Your instructions — Restate the entries word for word and skip every image.

═════ Data for review

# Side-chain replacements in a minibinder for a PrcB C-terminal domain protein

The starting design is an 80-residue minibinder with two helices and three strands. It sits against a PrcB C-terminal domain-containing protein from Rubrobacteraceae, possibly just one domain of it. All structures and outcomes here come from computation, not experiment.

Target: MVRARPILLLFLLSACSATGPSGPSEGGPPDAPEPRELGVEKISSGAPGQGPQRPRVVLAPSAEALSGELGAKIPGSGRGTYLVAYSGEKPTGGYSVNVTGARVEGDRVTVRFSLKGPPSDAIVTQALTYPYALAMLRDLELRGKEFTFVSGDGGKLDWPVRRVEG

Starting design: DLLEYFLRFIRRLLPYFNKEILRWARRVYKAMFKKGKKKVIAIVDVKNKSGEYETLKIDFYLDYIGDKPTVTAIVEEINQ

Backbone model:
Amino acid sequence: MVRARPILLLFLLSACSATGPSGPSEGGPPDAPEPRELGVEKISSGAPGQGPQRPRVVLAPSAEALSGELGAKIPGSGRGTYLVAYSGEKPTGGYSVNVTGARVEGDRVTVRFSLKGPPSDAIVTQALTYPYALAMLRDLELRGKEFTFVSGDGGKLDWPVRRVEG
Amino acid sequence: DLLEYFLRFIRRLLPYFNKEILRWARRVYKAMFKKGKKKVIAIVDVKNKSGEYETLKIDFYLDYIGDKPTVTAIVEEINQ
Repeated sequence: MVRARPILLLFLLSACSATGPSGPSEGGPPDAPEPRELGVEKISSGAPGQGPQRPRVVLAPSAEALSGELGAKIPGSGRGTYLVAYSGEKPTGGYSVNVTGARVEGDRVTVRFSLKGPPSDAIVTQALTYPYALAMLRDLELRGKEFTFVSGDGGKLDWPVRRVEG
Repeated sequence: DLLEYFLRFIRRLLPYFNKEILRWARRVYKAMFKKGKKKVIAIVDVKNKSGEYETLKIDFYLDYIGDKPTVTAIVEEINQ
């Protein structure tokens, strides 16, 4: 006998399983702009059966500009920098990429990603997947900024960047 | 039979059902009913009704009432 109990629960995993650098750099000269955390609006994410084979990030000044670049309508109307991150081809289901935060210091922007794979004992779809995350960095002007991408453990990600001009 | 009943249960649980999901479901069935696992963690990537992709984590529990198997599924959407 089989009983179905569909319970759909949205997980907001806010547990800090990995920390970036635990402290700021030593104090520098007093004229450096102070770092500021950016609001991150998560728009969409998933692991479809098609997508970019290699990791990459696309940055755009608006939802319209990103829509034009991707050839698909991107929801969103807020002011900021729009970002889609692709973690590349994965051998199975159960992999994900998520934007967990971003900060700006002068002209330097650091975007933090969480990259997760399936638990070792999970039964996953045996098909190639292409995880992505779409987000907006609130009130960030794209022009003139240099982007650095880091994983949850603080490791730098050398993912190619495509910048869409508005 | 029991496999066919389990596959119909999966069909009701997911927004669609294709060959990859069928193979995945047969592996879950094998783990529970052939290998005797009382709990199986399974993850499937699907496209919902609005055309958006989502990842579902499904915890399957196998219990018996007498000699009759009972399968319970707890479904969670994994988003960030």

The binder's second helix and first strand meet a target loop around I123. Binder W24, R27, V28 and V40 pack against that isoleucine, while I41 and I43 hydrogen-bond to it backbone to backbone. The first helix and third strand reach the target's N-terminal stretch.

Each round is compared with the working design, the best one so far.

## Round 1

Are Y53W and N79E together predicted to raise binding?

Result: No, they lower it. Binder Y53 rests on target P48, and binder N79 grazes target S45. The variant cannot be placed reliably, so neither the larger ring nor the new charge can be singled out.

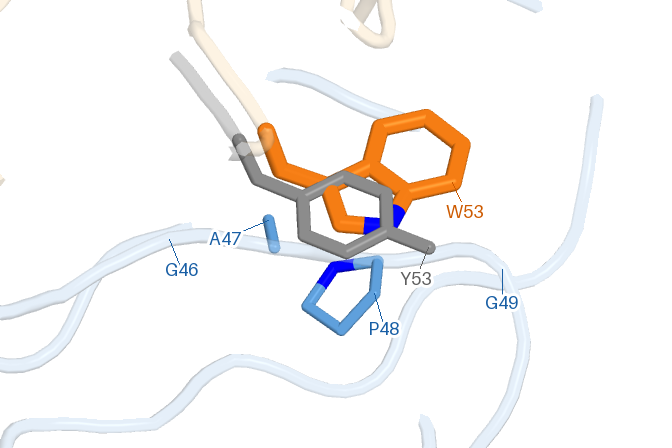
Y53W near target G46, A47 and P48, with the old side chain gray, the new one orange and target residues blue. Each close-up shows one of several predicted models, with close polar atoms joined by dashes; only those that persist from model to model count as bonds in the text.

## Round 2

══════════

Output of the task —
# Side-chain replacements in a minibinder for a PrcB C-terminal domain protein

The starting design is an 80-residue minibinder with two helices and three strands. It sits against a PrcB C-terminal domain-containing protein from Rubrobacteraceae, possibly just one domain of it. All structures and outcomes here come from computation, not experiment.

Target: MVRARPILLLFLLSACSATGPSGPSEGGPPDAPEPRELGVEKISSGAPGQGPQRPRVVLAPSAEALSGELGAKIPGSGRGTYLVAYSGEKPTGGYSVNVTGARVEGDRVTVRFSLKGPPSDAIVTQALTYPYALAMLRDLELRGKEFTFVSGDGGKLDWPVRRVEG

Starting design: DLLEYFLRFIRRLLPYFNKEILRWARRVYKAMFKKGKKKVIAIVDVKNKSGEYETLKIDFYLDYIGDKPTVTAIVEEINQ

Backbone model:
Amino acid sequence: MVRARPILLLFLLSACSATGPSGPSEGGPPDAPEPRELGVEKISSGAPGQGPQRPRVVLAPSAEALSGELGAKIPGSGRGTYLVAYSGEKPTGGYSVNVTGARVEGDRVTVRFSLKGPPSDAIVTQALTYPYALAMLRDLELRGKEFTFVSGDGGKLDWPVRRVEG
Amino acid sequence: DLLEYFLRFIRRLLPYFNKEILRWARRVYKAMFKKGKKKVIAIVDVKNKSGEYETLKIDFYLDYIGDKPTVTAIVEEINQ
Repeated sequence: MVRARPILLLFLLSACSATGPSGPSEGGPPDAPEPRELGVEKISSGAPGQGPQRPRVVLAPSAEALSGELGAKIPGSGRGTYLVAYSGEKPTGGYSVNVTGARVEGDRVTVRFSLKGPPSDAIVTQALTYPYALAMLRDLELRGKEFTFVSGDGGKLDWPVRRVEG
Repeated sequence: DLLEYFLRFIRRLLPYFNKEILRWARRVYKAMFKKGKKKVIAIVDVKNKSGEYETLKIDFYLDYIGDKPTVTAIVEEINQ
């Protein structure tokens, strides 16, 4: 006998399983702009059966500009920098990429990603997947900024960047 | 039979059902009913009704009432 109990629960995993650098750099000269955390609006994410084979990030000044670049309508109307991150081809289901935060210091922007794979004992779809995350960095002007991408453990990600001009 | 009943249960649980999901479901069935696992963690990537992709984590529990198997599924959407 089989009983179905569909319970759909949205997980907001806010547990800090990995920390970036635990402290700021030593104090520098007093004229450096102070770092500021950016609001991150998560728009969409998933692991479809098609997508970019290699990791990459696309940055755009608006939802319209990103829509034009991707050839698909991107929801969103807020002011900021729009970002889609692709973690590349994965051998199975159960992999994900998520934007967990971003900060700006002068002209330097650091975007933090969480990259997760399936638990070792999970039964996953045996098909190639292409995880992505779409987000907006609130009130960030794209022009003139240099982007650095880091994983949850603080490791730098050398993912190619495509910048869409508005 | 029991496999066919389990596959119909999966069909009701997911927004669609294709060959990859069928193979995945047969592996879950094998783990529970052939290998005797009382709990199986399974993850499937699907496209919902609005055309958006989502990842579902499904915890399957196998219990018996007498000699009759009972399968319970707890479904969670994994988003960030």

The binder's second helix and first strand meet a target loop around I123. Binder W24, R27, V28 and V40 pack against that isoleucine, while I41 and I43 hydrogen-bond to it backbone to backbone. The first helix and third strand reach the target's N-terminal stretch.

Each round is compared with the working design, the best one so far.

## Round 1

Are Y53W and N79E together predicted to raise binding?

Result: No, they lower it. Binder Y53 rests on target P48, and binder N79 grazes target S45. The variant cannot be placed reliably, so neither the larger ring nor the new charge can be singled out.

Y53W near target G46, A47 and P48, with the old side chain gray, the new one orange and target residues blue. Each close-up shows one of several predicted models, with close polar atoms joined by dashes; only those that persist from model to model count as bonds in the text.

## Round 2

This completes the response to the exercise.